Roberts and Zwegel on Inflation and Crypto in Argentina

The latest EconTalk, Russ Roberts interview with Devon Zweigel, first rate. It shows how an economist, not Zügel, but one who pays careful attention, can work things out. He makes the point early on that he’s not alone: ​​the dinner conversation in Argentina eventually turns to the issue of how to protect one’s wealth in a country with high inflation where you can’t trust the government or even the bank. Funny story after funny story.

Some highlights follow.

GDP per capita in Argentina 100 years ago

Many economists, including myself, have talked or written about how bad economic policies have brought Argentina from a country with the highest per capita income a century ago to a middle country today. According to Zweigel, we’re half right. He argues that during World War I Argentina had an unusually high per capita income due to exports of high-value agricultural products. I haven’t checked, but it seems reasonable.

Long term high inflation

“Over the past hundred years, Argentina has seen an average of 100% annual inflation.” However, this does not come close to hyperinflation, which is usually defined as inflation of 50% per month, but is nevertheless high and destructive. David R. Henderson, ed. Michael K. See Salemi, “Hyperinflation”. Concise Encyclopedia of Economics.

Bricks as an inflation hedge

You read that right.

Argentinians obey the law to what extent?

And, I think people in the US tend to be kind of shy about breaking the law, at least in my friend circles. Everyone breaks the law in Argentina. Every single day. Because otherwise you get half the income, and you can’t pay your rent. And so people—everyone knows what the black market rates are all the time. Politicians will also quote it. Like, it’s well understood that this is out there.

Long story short: everyone tries to stay on the black market as much as possible. There are some transactions where this is really difficult, but for the most part people will try to exchange their money on the black market.

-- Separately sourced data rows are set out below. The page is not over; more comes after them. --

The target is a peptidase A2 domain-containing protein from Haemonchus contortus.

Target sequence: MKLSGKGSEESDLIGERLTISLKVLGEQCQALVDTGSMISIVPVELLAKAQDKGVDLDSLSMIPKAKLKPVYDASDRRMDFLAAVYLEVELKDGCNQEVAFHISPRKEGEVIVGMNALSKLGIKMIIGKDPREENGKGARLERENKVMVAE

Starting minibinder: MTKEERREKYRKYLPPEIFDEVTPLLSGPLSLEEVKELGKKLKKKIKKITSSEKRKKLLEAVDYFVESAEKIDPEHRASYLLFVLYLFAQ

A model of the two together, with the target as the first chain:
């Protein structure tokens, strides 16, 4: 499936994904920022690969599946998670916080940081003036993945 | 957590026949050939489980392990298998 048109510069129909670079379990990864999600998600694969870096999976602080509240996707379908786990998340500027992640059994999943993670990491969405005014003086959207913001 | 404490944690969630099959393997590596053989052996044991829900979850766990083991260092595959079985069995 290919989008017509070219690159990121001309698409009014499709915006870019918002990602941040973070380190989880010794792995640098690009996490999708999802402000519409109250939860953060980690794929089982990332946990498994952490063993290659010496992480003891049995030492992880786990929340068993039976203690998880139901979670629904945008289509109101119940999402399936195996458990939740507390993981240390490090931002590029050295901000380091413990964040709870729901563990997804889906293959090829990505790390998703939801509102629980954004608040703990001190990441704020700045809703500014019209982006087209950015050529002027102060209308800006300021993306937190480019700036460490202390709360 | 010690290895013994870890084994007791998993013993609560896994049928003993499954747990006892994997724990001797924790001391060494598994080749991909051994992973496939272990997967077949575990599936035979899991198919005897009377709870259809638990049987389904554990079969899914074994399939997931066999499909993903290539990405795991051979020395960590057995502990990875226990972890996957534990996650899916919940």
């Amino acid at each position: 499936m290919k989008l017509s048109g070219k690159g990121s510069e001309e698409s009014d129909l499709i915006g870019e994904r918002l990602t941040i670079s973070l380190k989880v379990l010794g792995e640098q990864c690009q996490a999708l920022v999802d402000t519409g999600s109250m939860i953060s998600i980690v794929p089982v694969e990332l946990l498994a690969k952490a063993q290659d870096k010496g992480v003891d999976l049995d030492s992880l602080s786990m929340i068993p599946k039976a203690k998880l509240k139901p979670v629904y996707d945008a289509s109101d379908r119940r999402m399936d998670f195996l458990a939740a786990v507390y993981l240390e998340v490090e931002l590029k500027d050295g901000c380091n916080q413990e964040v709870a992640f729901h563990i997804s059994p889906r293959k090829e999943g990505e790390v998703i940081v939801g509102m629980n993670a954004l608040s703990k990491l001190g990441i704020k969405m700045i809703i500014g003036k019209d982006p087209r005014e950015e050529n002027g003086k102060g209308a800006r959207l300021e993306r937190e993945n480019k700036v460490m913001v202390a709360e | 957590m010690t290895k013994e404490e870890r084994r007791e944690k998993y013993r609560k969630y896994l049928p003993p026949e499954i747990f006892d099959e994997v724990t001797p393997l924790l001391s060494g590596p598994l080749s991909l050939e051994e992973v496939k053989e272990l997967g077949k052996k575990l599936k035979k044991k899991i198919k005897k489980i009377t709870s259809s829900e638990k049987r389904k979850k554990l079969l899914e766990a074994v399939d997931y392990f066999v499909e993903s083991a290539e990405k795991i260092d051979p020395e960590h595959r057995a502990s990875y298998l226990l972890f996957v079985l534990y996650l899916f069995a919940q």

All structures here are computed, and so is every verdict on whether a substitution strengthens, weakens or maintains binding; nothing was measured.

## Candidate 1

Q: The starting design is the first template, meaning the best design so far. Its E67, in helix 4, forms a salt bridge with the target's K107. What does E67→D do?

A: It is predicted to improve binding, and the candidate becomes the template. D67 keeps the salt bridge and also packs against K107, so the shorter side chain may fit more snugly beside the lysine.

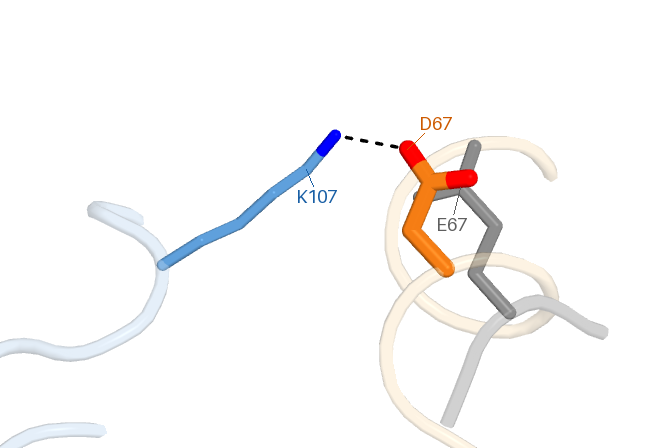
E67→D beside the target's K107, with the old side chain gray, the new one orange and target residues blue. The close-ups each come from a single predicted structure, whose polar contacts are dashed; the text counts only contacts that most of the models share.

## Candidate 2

All I know anywhere near the US is that used car dealers collude with buyers to lower the transaction price to save the buyer from sales tax. A huge percentage of people who have sold their used car have told me that they do it if the buyer wants it.

German Wheelbarrow

Russ Roberts says:

When you read about hyperinflation in, say, the Weimar Republic of Germany after World War I, you read about people taking wheelbarrows of cash to the store – literally – because it took so many pieces of paper to buy things, suddenly .

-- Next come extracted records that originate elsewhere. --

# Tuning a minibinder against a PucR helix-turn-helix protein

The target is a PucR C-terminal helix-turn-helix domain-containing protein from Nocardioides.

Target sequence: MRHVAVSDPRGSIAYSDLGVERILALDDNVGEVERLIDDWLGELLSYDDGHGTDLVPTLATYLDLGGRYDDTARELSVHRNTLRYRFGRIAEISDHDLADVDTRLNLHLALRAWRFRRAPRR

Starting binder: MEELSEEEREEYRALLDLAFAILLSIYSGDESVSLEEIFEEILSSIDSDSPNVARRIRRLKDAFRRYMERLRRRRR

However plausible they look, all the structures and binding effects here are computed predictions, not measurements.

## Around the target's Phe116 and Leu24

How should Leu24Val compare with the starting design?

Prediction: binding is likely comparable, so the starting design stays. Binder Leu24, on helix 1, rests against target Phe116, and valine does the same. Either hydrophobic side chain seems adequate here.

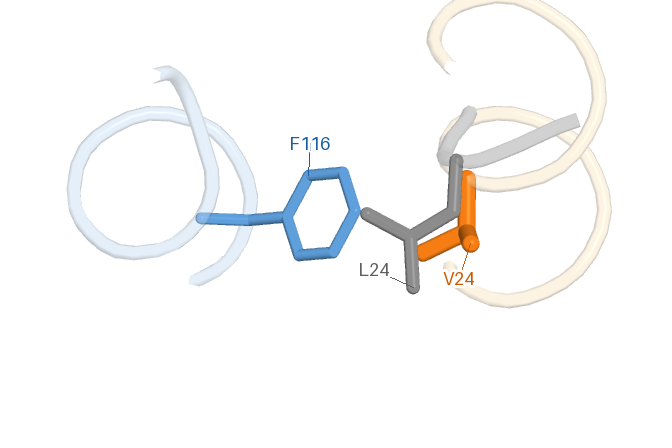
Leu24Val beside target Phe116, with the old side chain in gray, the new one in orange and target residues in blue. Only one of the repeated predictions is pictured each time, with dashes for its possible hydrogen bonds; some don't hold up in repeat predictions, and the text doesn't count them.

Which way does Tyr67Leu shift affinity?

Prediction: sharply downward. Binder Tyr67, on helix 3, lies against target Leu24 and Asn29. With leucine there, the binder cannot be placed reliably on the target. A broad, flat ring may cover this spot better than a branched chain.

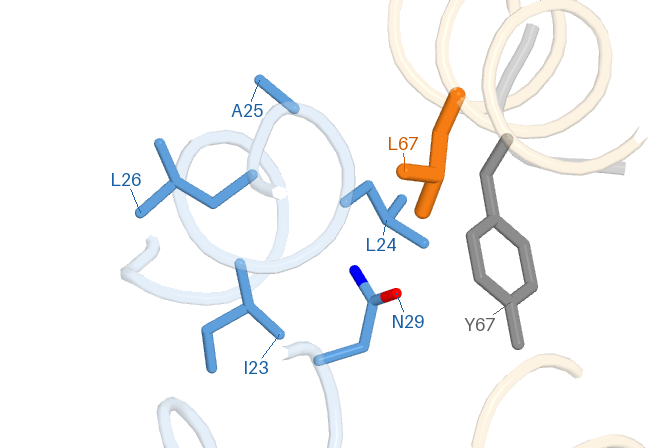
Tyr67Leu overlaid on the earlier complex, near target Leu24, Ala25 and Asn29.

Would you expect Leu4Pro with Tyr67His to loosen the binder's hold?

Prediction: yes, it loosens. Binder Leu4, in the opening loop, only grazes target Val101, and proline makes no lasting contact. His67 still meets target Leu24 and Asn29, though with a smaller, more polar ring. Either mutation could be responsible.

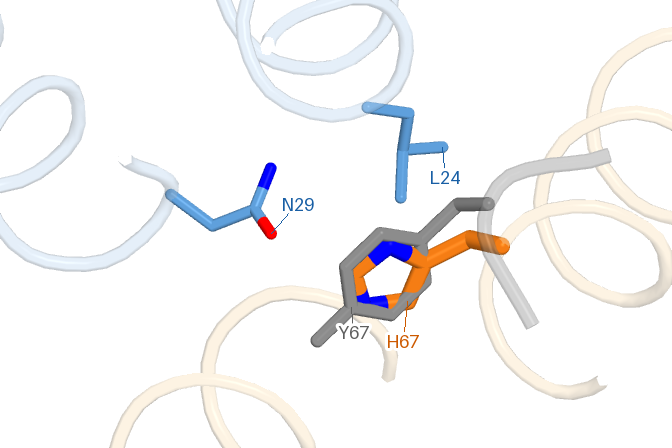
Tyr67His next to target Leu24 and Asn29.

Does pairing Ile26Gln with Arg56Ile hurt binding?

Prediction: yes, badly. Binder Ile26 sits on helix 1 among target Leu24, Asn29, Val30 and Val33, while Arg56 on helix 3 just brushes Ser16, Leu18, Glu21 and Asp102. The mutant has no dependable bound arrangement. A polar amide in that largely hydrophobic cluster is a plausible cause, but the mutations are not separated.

He could have added, because it is true (though I can’t immediately find the reference), that in one case the man left the wheelbarrow outside while entering the shop and returned to find the money on the ground and the wheelbarrow stolen.

Buying a house depends on trusting a third party

Read the section on avoiding banks and relying on third parties to hold money in escrow.

An extended discussion of cryptocurrencies and how they are important to Argentines in a way that we Americans have trouble imagining.

Absolutely worth listening or reading. I have nothing to add.

Inflation propagates unevenly

As Russ points out, it can only lead to large changes in relative prices due to large changes in supply conditions. But I think he’s making a good point. In economics, we call them the Cantillon effect.

The Tragedy of a Broken Mind

Jugel says:

Just to tie it in, at the beginning I joked that every dinner conversation in Argentina ends with what to do with your money so it doesn’t lose value. And, it’s kind of funny, but also, if you think about it, it’s really destroying the minds of generations of people. There are all these really smart people who are spending half their brains trying to figure out how to save their money so they don’t get wiped out tomorrow. It’s just really sad. I see all these really smart people that I love who could do so much more, but they’re stuck in this cycle.